PROBLEM DETAILS: Restate every record exactly, with nothing skipped.
** MATERIALS PROVIDED follows **
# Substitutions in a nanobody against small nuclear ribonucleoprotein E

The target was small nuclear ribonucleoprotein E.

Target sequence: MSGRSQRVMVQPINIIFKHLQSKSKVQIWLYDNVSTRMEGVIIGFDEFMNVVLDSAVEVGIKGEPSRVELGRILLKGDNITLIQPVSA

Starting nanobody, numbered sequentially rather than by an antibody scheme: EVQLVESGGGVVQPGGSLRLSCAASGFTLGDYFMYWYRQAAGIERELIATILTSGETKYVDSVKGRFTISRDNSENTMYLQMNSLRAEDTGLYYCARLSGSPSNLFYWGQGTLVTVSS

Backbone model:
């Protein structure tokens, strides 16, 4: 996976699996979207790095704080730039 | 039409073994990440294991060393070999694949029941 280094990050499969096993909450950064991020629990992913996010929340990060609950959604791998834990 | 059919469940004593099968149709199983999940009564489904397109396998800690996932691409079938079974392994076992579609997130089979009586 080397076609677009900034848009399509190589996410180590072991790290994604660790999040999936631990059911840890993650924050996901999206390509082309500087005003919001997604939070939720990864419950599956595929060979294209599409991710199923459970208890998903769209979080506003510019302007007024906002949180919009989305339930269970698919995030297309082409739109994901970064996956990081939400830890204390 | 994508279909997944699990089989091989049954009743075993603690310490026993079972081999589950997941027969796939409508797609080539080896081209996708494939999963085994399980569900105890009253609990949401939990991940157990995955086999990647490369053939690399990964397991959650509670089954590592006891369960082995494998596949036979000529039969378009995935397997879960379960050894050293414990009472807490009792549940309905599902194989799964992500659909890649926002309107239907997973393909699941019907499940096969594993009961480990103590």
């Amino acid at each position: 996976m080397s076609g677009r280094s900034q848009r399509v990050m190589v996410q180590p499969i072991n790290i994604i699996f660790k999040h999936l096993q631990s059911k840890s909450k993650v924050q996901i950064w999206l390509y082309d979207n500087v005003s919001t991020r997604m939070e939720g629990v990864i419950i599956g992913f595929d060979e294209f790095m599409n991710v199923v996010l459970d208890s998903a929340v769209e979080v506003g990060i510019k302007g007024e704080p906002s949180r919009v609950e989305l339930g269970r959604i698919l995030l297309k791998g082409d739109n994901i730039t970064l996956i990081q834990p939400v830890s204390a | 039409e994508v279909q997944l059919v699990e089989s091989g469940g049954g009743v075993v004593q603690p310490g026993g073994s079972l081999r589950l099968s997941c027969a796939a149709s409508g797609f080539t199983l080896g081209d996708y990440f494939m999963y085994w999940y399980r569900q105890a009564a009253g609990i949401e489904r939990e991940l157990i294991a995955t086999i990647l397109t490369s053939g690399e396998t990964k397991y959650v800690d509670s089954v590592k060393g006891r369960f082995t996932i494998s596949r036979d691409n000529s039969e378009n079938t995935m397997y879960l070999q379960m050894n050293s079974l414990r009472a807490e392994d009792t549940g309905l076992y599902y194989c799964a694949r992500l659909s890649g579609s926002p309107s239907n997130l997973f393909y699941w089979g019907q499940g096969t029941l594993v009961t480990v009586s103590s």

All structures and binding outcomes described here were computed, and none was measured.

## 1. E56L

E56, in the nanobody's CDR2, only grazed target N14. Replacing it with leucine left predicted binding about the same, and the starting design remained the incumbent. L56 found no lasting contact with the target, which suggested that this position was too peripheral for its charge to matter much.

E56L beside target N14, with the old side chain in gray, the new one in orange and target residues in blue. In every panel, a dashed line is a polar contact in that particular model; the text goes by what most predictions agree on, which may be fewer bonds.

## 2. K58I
** End of MATERIALS PROVIDED **
EXERCISE SOLUTION:
# Substitutions in a nanobody against small nuclear ribonucleoprotein E

The target was small nuclear ribonucleoprotein E.

Target sequence: MSGRSQRVMVQPINIIFKHLQSKSKVQIWLYDNVSTRMEGVIIGFDEFMNVVLDSAVEVGIKGEPSRVELGRILLKGDNITLIQPVSA

Starting nanobody, numbered sequentially rather than by an antibody scheme: EVQLVESGGGVVQPGGSLRLSCAASGFTLGDYFMYWYRQAAGIERELIATILTSGETKYVDSVKGRFTISRDNSENTMYLQMNSLRAEDTGLYYCARLSGSPSNLFYWGQGTLVTVSS

Backbone model:
């Protein structure tokens, strides 16, 4: 996976699996979207790095704080730039 | 039409073994990440294991060393070999694949029941 280094990050499969096993909450950064991020629990992913996010929340990060609950959604791998834990 | 059919469940004593099968149709199983999940009564489904397109396998800690996932691409079938079974392994076992579609997130089979009586 080397076609677009900034848009399509190589996410180590072991790290994604660790999040999936631990059911840890993650924050996901999206390509082309500087005003919001997604939070939720990864419950599956595929060979294209599409991710199923459970208890998903769209979080506003510019302007007024906002949180919009989305339930269970698919995030297309082409739109994901970064996956990081939400830890204390 | 994508279909997944699990089989091989049954009743075993603690310490026993079972081999589950997941027969796939409508797609080539080896081209996708494939999963085994399980569900105890009253609990949401939990991940157990995955086999990647490369053939690399990964397991959650509670089954590592006891369960082995494998596949036979000529039969378009995935397997879960379960050894050293414990009472807490009792549940309905599902194989799964992500659909890649926002309107239907997973393909699941019907499940096969594993009961480990103590």
């Amino acid at each position: 996976m080397s076609g677009r280094s900034q848009r399509v990050m190589v996410q180590p499969i072991n790290i994604i699996f660790k999040h999936l096993q631990s059911k840890s909450k993650v924050q996901i950064w999206l390509y082309d979207n500087v005003s919001t991020r997604m939070e939720g629990v990864i419950i599956g992913f595929d060979e294209f790095m599409n991710v199923v996010l459970d208890s998903a929340v769209e979080v506003g990060i510019k302007g007024e704080p906002s949180r919009v609950e989305l339930g269970r959604i698919l995030l297309k791998g082409d739109n994901i730039t970064l996956i990081q834990p939400v830890s204390a | 039409e994508v279909q997944l059919v699990e089989s091989g469940g049954g009743v075993v004593q603690p310490g026993g073994s079972l081999r589950l099968s997941c027969a796939a149709s409508g797609f080539t199983l080896g081209d996708y990440f494939m999963y085994w999940y399980r569900q105890a009564a009253g609990i949401e489904r939990e991940l157990i294991a995955t086999i990647l397109t490369s053939g690399e396998t990964k397991y959650v800690d509670s089954v590592k060393g006891r369960f082995t996932i494998s596949r036979d691409n000529s039969e378009n079938t995935m397997y879960l070999q379960m050894n050293s079974l414990r009472a807490e392994d009792t549940g309905l076992y599902y194989c799964a694949r992500l659909s890649g579609s926002p309107s239907n997130l997973f393909y699941w089979g019907q499940g096969t029941l594993v009961t480990v009586s103590s």

All structures and binding outcomes described here were computed, and none was measured.

## 1. E56L

E56, in the nanobody's CDR2, only grazed target N14. Replacing it with leucine left predicted binding about the same, and the starting design remained the incumbent. L56 found no lasting contact with the target, which suggested that this position was too peripheral for its charge to matter much.

E56L beside target N14, with the old side chain in gray, the new one in orange and target residues in blue. In every panel, a dashed line is a polar contact in that particular model; the text goes by what most predictions agree on, which may be fewer bonds.

## 2. K58I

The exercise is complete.